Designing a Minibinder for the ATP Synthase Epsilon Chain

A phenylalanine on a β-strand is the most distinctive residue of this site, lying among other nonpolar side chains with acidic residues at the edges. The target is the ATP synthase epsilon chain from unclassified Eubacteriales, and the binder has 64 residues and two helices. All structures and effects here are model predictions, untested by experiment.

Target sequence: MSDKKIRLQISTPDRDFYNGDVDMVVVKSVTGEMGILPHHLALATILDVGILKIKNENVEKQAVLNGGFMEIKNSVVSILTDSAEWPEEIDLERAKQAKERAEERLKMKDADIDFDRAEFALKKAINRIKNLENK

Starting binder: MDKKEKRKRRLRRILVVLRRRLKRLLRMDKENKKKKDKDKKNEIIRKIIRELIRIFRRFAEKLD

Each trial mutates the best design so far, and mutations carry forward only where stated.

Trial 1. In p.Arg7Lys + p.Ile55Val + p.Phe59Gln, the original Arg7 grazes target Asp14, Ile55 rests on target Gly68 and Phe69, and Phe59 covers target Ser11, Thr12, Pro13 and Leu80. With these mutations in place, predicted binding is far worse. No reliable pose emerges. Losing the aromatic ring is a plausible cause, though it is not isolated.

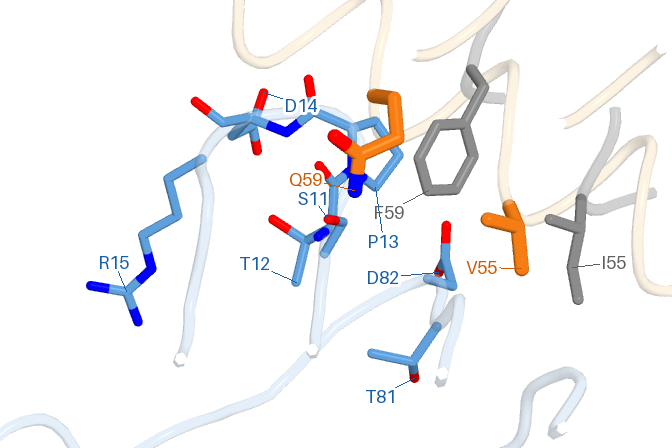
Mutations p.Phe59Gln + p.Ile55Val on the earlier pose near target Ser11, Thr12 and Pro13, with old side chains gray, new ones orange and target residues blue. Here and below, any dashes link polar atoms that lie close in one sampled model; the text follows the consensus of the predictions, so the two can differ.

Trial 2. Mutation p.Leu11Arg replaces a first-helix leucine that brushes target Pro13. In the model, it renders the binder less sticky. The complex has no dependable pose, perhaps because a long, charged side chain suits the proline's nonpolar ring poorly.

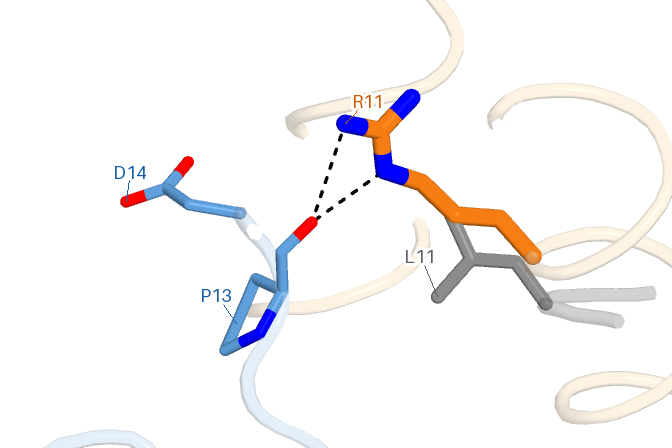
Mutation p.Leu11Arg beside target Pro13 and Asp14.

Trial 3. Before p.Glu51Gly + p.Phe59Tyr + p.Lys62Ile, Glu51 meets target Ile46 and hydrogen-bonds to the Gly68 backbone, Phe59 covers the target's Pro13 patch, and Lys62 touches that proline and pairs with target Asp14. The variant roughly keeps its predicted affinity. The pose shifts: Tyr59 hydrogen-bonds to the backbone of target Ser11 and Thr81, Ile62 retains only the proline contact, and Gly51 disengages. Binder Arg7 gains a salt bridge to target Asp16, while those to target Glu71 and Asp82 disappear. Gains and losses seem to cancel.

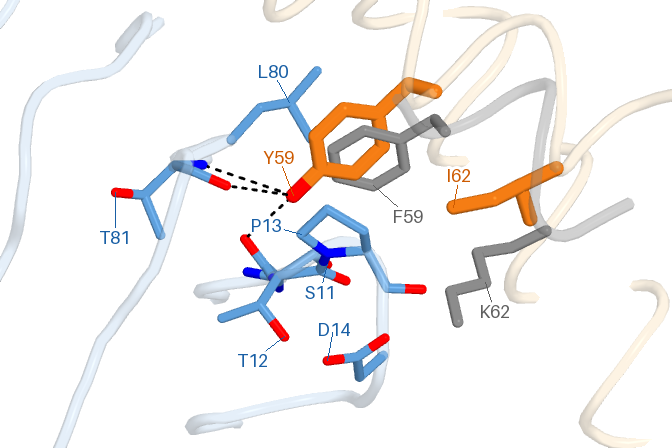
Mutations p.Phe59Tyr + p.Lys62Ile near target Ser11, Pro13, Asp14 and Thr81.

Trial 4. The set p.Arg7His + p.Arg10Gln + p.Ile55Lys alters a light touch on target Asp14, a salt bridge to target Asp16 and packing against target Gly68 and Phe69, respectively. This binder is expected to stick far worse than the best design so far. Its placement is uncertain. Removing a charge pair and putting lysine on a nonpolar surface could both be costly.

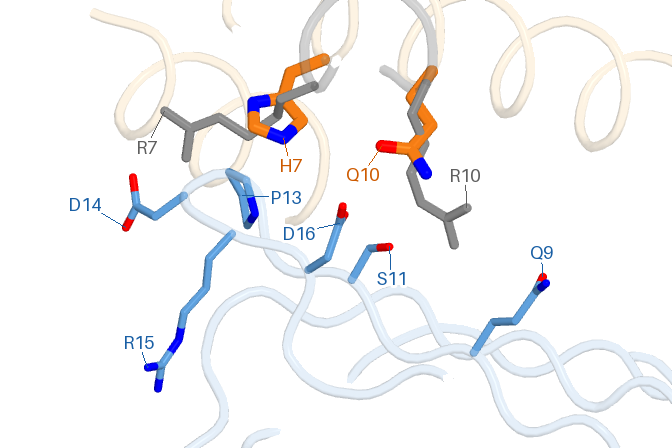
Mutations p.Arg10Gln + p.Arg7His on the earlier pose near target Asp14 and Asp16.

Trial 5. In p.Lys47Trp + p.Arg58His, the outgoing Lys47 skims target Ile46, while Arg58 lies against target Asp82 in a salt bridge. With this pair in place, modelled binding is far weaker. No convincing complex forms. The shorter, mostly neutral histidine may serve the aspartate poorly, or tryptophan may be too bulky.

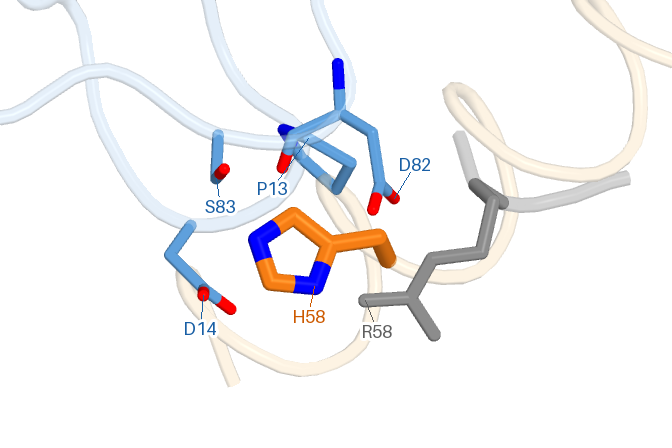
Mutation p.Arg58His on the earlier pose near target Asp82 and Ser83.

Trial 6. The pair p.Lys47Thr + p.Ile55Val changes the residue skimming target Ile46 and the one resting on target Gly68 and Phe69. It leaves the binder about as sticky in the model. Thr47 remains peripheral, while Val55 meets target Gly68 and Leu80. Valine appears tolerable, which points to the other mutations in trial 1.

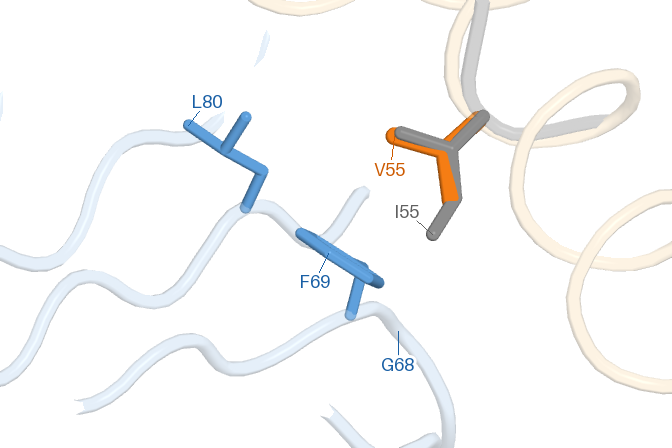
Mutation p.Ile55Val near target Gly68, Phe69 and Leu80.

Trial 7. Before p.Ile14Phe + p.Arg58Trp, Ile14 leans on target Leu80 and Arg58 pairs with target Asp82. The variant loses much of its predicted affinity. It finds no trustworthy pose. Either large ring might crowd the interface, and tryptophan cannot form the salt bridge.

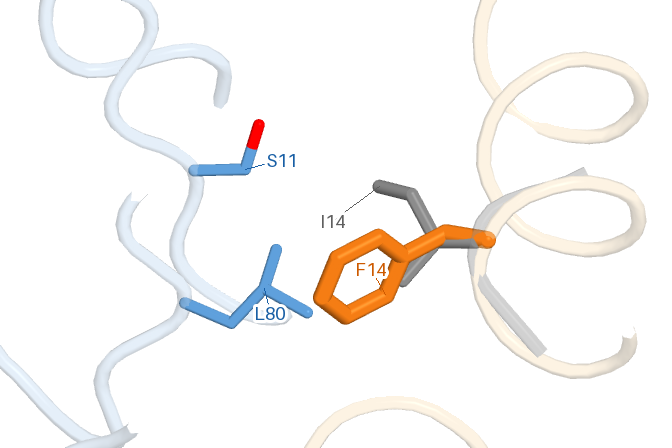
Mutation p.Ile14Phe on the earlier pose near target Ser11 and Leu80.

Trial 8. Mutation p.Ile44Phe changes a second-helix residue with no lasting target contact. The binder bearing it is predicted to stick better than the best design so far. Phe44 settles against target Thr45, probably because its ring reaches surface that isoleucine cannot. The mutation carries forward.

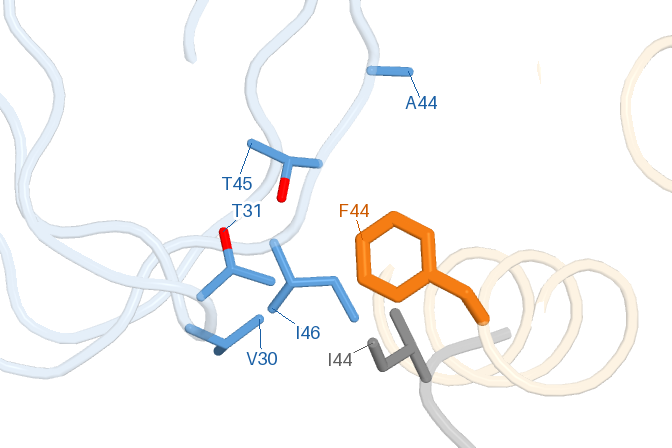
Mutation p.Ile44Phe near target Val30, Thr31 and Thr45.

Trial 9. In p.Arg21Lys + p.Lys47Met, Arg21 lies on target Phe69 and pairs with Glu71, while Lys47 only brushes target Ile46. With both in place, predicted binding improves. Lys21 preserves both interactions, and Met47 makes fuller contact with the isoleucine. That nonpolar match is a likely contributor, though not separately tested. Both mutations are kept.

_DIRECTIONS FOR THIS TASK_. When a line in the material above includes "than", report that line by copying it.

_WRITTEN REPLY_.
Trial 4. The set p.Arg7His + p.Arg10Gln + p.Ile55Lys alters a light touch on target Asp14, a salt bridge to target Asp16 and packing against target Gly68 and Phe69, respectively. This binder is expected to stick far worse than the best design so far. Its placement is uncertain. Removing a charge pair and putting lysine on a nonpolar surface could both be costly.
Trial 8. Mutation p.Ile44Phe changes a second-helix residue with no lasting target contact. The binder bearing it is predicted to stick better than the best design so far. Phe44 settles against target Thr45, probably because its ring reaches surface that isoleucine cannot. The mutation carries forward.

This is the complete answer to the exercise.